__THE TASK__. How many lines of the listing below hold the word "MEELLDAPQLKEDVEEVEEEPDPEPAIFLLRQYKEYLKRYPNNKALKEAIERLKEGLREHRRRRRRRRRRR"? Answer with the number alone.

*** Block opens ***

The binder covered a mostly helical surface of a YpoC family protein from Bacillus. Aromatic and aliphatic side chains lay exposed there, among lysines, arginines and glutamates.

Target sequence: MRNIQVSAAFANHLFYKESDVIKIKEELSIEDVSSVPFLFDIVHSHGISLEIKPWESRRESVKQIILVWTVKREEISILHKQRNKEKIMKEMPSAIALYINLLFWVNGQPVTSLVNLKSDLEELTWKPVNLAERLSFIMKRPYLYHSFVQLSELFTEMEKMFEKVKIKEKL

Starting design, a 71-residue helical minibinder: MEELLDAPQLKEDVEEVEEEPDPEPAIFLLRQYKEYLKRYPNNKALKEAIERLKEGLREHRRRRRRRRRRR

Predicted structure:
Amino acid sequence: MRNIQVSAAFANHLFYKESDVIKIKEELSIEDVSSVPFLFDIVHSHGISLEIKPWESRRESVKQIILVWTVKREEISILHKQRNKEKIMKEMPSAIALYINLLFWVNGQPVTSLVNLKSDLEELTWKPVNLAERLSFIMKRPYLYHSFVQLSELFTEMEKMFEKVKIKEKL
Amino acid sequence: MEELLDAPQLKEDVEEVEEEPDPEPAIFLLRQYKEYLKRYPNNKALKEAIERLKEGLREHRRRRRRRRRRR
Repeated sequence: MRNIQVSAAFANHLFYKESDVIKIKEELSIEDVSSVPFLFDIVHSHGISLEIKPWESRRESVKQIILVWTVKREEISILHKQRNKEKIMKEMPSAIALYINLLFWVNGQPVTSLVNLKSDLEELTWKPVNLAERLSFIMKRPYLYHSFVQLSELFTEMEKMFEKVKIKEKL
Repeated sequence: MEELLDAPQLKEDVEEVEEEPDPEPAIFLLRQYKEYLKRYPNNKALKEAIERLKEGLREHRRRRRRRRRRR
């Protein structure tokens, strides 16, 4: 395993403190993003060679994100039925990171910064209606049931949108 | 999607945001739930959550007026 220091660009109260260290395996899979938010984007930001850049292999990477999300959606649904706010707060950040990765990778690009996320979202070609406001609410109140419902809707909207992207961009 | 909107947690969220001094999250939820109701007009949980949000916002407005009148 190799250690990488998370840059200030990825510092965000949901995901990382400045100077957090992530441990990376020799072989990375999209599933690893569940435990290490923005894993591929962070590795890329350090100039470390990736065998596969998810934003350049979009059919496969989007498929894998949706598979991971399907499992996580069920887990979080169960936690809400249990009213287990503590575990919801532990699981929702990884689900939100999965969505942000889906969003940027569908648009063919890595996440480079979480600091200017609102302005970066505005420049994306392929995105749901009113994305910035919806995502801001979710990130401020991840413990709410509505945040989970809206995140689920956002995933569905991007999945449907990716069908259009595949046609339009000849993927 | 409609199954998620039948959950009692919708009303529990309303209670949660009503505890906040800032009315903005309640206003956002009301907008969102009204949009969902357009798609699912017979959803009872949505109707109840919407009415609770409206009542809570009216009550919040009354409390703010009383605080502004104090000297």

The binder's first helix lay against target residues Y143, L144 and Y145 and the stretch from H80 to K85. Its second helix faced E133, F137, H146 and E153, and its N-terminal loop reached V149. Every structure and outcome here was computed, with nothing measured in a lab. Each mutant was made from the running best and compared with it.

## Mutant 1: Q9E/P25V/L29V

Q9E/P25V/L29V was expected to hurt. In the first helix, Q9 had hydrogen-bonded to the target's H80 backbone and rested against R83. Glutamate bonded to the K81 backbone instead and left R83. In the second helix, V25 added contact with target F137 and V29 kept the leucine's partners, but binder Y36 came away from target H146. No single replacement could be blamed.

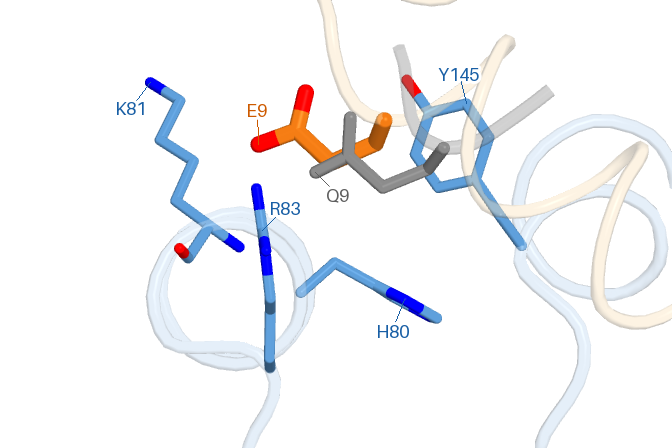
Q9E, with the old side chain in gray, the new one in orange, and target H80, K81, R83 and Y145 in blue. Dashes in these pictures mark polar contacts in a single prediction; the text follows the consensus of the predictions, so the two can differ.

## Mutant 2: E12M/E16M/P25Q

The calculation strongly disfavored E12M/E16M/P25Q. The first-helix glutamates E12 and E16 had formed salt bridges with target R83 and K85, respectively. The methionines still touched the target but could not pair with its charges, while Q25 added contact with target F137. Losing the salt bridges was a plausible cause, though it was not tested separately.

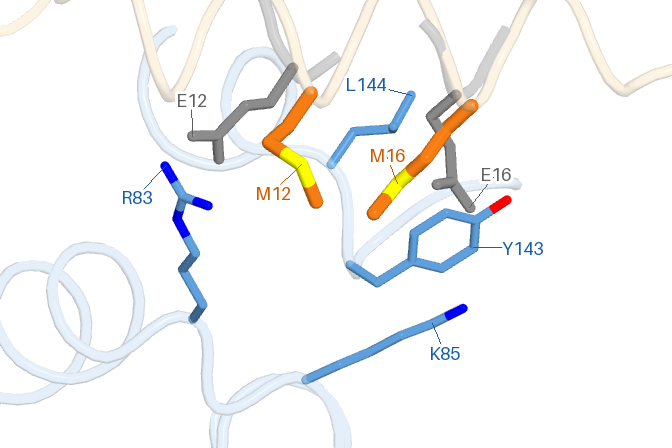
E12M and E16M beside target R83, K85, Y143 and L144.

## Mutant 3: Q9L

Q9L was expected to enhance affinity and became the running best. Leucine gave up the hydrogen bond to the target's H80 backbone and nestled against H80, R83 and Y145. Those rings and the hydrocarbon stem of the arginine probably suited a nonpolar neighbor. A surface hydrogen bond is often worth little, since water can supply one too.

*** Block closes ***
*** Block opens ***

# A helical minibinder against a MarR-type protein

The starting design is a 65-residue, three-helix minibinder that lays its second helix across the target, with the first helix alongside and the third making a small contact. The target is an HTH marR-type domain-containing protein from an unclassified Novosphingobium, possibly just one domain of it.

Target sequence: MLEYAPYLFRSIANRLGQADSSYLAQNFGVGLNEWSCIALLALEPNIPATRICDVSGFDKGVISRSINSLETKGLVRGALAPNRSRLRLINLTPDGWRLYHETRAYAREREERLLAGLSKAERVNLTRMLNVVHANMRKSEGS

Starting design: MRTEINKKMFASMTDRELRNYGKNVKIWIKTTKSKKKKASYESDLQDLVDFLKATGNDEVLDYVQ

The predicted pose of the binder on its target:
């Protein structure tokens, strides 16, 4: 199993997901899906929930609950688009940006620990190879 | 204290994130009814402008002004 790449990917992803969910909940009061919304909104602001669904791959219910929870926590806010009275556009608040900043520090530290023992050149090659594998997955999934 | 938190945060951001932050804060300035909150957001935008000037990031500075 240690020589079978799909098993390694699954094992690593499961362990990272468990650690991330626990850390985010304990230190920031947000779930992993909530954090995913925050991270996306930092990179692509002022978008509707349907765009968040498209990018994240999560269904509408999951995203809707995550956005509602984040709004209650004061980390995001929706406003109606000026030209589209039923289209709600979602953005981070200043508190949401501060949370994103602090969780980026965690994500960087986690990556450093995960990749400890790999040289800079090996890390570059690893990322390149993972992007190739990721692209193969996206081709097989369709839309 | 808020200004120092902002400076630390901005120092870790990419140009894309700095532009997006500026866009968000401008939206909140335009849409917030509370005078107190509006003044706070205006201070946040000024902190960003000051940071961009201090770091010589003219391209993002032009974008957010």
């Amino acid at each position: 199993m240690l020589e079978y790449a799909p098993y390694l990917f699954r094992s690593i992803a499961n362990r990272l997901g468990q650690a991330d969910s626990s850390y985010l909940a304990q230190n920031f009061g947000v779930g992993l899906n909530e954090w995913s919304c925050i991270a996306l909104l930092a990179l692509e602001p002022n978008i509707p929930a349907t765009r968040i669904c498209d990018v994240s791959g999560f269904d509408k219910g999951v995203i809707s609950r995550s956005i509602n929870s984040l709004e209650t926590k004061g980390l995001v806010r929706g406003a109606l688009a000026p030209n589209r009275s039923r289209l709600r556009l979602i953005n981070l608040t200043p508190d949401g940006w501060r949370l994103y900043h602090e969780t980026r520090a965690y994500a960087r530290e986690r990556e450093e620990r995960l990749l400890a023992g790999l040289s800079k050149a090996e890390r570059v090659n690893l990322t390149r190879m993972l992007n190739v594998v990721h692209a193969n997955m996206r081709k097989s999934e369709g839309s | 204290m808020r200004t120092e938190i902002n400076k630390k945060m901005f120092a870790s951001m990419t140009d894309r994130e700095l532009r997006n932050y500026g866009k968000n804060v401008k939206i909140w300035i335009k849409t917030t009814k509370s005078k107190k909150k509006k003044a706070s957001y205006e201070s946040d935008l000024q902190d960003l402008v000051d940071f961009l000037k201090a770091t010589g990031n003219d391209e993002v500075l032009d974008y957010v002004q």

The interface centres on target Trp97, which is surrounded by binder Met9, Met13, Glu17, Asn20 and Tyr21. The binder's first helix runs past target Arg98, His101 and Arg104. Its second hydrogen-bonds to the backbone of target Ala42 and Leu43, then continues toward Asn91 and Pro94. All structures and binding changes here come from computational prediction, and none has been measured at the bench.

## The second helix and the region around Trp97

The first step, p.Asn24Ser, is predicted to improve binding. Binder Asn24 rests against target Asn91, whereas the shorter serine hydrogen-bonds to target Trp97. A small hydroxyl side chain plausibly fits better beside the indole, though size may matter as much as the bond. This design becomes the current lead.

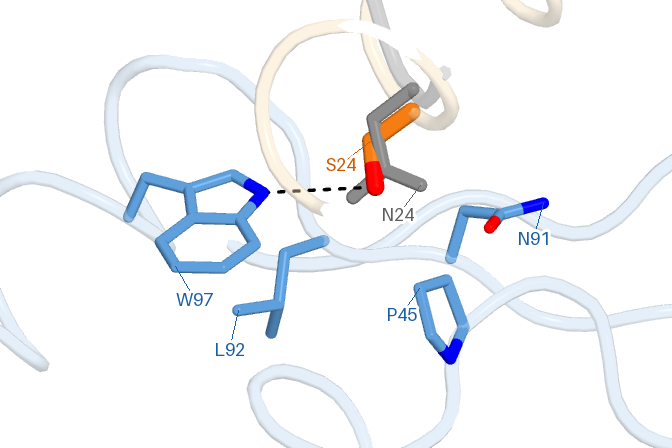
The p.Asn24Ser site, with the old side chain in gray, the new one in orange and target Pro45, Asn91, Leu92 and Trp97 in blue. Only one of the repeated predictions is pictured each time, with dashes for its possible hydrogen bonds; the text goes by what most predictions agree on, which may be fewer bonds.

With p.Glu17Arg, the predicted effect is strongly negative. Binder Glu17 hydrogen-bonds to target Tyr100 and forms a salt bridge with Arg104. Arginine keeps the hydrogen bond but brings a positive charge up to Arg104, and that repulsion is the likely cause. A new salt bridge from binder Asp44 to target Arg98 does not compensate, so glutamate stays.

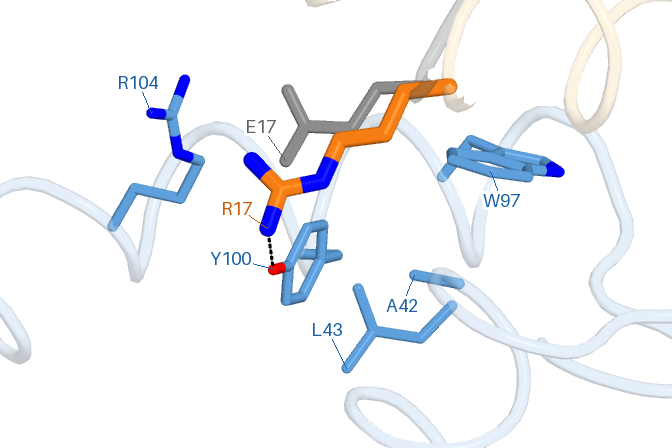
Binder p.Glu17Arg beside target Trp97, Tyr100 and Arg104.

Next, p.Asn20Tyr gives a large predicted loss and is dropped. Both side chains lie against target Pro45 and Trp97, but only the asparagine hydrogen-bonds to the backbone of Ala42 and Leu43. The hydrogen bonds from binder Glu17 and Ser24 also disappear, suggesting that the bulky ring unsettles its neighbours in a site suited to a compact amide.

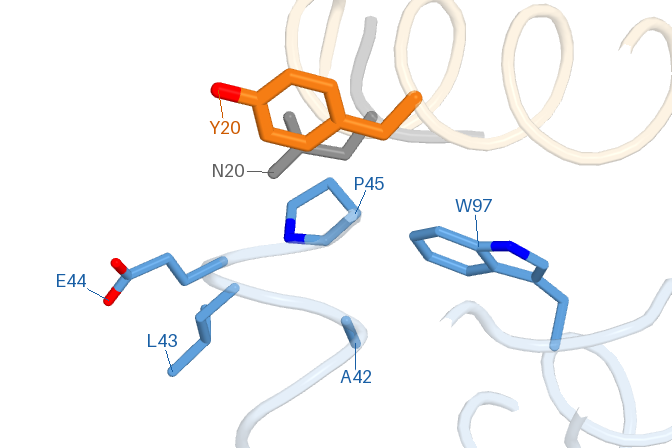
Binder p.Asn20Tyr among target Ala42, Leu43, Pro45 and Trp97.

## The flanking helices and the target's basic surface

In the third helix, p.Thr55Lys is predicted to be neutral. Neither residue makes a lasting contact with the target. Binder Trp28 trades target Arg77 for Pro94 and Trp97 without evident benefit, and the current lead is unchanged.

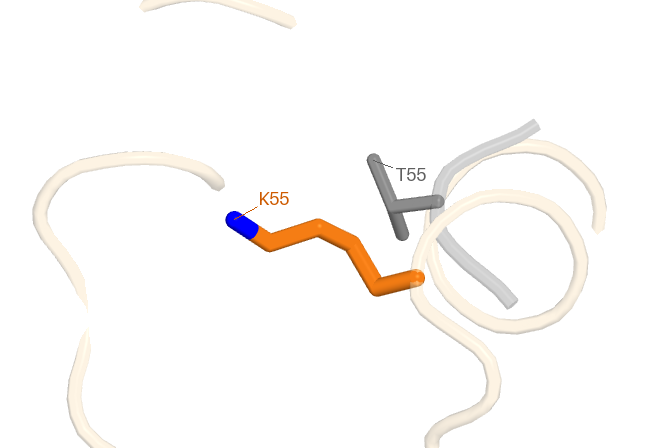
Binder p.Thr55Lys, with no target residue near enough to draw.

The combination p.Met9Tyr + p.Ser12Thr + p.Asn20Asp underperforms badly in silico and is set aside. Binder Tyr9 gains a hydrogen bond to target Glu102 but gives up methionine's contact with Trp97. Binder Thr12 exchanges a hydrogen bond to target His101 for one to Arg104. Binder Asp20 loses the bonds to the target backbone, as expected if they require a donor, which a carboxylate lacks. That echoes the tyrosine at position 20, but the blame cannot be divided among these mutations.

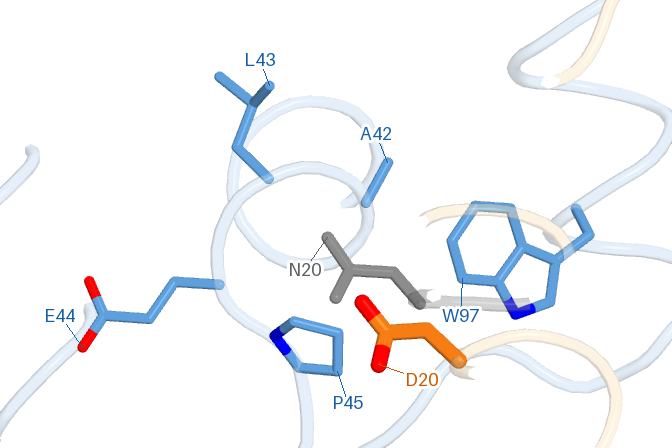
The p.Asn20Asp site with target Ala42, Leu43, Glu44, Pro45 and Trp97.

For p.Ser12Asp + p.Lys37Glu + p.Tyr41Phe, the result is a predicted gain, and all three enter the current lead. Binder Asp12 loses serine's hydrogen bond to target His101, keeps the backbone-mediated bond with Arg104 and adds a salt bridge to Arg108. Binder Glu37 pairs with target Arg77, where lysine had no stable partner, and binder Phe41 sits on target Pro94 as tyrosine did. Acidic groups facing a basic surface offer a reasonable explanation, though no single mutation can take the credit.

*** Block closes ***
*** Block opens ***

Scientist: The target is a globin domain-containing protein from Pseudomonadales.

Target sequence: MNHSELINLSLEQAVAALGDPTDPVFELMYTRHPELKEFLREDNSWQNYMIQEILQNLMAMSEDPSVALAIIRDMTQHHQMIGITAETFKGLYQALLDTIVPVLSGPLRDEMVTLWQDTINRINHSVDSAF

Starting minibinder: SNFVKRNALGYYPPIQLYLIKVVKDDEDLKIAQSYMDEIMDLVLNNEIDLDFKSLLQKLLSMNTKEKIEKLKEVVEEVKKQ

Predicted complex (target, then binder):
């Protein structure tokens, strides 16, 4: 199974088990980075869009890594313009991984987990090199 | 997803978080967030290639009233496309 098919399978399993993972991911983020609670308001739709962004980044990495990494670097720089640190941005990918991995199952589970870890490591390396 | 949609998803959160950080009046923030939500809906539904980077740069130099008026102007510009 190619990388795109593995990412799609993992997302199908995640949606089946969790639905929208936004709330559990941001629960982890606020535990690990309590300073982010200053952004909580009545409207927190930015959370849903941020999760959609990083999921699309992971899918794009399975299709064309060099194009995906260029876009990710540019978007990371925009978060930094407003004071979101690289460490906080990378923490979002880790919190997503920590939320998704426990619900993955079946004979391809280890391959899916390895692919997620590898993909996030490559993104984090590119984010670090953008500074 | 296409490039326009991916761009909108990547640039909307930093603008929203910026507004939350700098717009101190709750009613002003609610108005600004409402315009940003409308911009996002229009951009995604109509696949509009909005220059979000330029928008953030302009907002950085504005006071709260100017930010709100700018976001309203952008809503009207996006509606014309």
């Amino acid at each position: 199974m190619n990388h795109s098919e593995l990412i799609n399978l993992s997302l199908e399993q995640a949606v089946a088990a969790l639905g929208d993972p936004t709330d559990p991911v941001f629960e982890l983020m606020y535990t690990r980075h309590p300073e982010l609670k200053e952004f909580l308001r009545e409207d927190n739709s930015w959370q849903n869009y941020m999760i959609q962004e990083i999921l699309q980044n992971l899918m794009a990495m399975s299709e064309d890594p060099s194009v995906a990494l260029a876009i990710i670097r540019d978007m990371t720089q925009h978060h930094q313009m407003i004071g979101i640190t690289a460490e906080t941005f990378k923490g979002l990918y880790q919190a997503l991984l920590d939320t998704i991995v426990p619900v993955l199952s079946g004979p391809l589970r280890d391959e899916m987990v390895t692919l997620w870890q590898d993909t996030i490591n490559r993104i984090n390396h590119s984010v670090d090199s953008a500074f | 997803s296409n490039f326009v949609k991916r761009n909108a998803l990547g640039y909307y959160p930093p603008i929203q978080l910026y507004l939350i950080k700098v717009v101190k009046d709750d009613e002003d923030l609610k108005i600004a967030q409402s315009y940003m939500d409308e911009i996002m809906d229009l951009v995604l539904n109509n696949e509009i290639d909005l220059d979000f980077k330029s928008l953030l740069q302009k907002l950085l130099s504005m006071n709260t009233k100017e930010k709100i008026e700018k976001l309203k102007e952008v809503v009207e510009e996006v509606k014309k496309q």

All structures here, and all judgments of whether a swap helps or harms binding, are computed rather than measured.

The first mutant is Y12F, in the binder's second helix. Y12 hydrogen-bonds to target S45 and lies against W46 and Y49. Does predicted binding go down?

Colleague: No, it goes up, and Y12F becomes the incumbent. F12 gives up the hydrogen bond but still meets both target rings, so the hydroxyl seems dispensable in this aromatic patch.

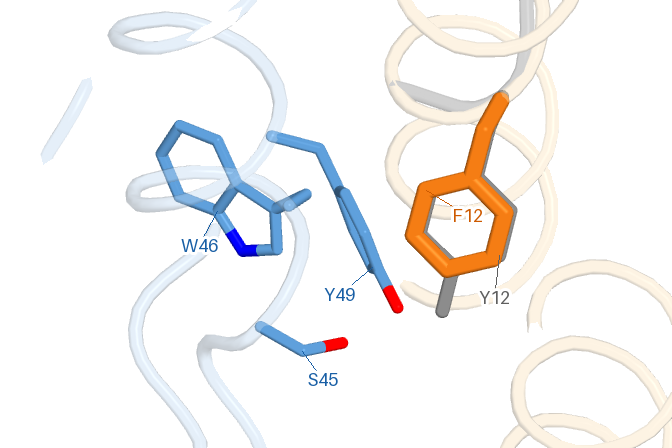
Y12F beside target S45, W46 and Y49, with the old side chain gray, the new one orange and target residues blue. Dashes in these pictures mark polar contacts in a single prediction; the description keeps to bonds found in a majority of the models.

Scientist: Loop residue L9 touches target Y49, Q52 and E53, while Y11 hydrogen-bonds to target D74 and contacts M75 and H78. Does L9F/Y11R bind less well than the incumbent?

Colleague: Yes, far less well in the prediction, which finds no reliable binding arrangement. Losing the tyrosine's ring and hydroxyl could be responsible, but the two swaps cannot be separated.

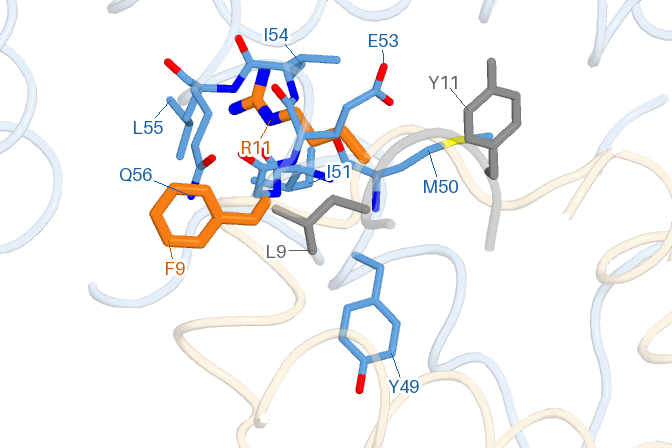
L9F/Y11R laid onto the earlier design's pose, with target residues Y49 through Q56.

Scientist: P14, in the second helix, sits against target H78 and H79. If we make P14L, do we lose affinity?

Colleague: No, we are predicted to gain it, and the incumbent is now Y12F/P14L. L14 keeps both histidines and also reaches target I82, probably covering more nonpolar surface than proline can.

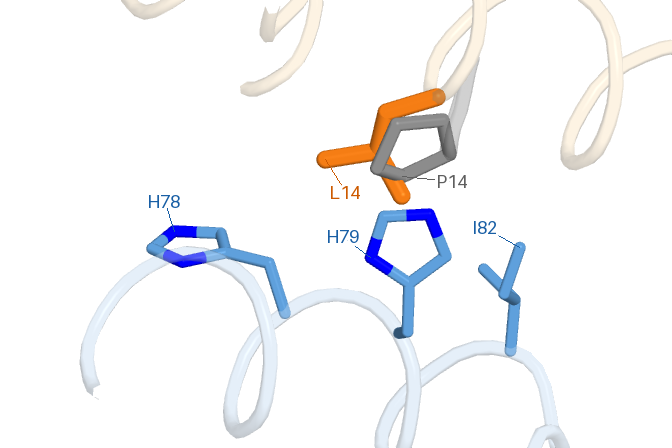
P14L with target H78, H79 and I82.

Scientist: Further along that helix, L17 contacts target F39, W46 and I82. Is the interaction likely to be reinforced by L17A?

*** Block closes ***

__RESULT OF THIS EXERCISE__. 3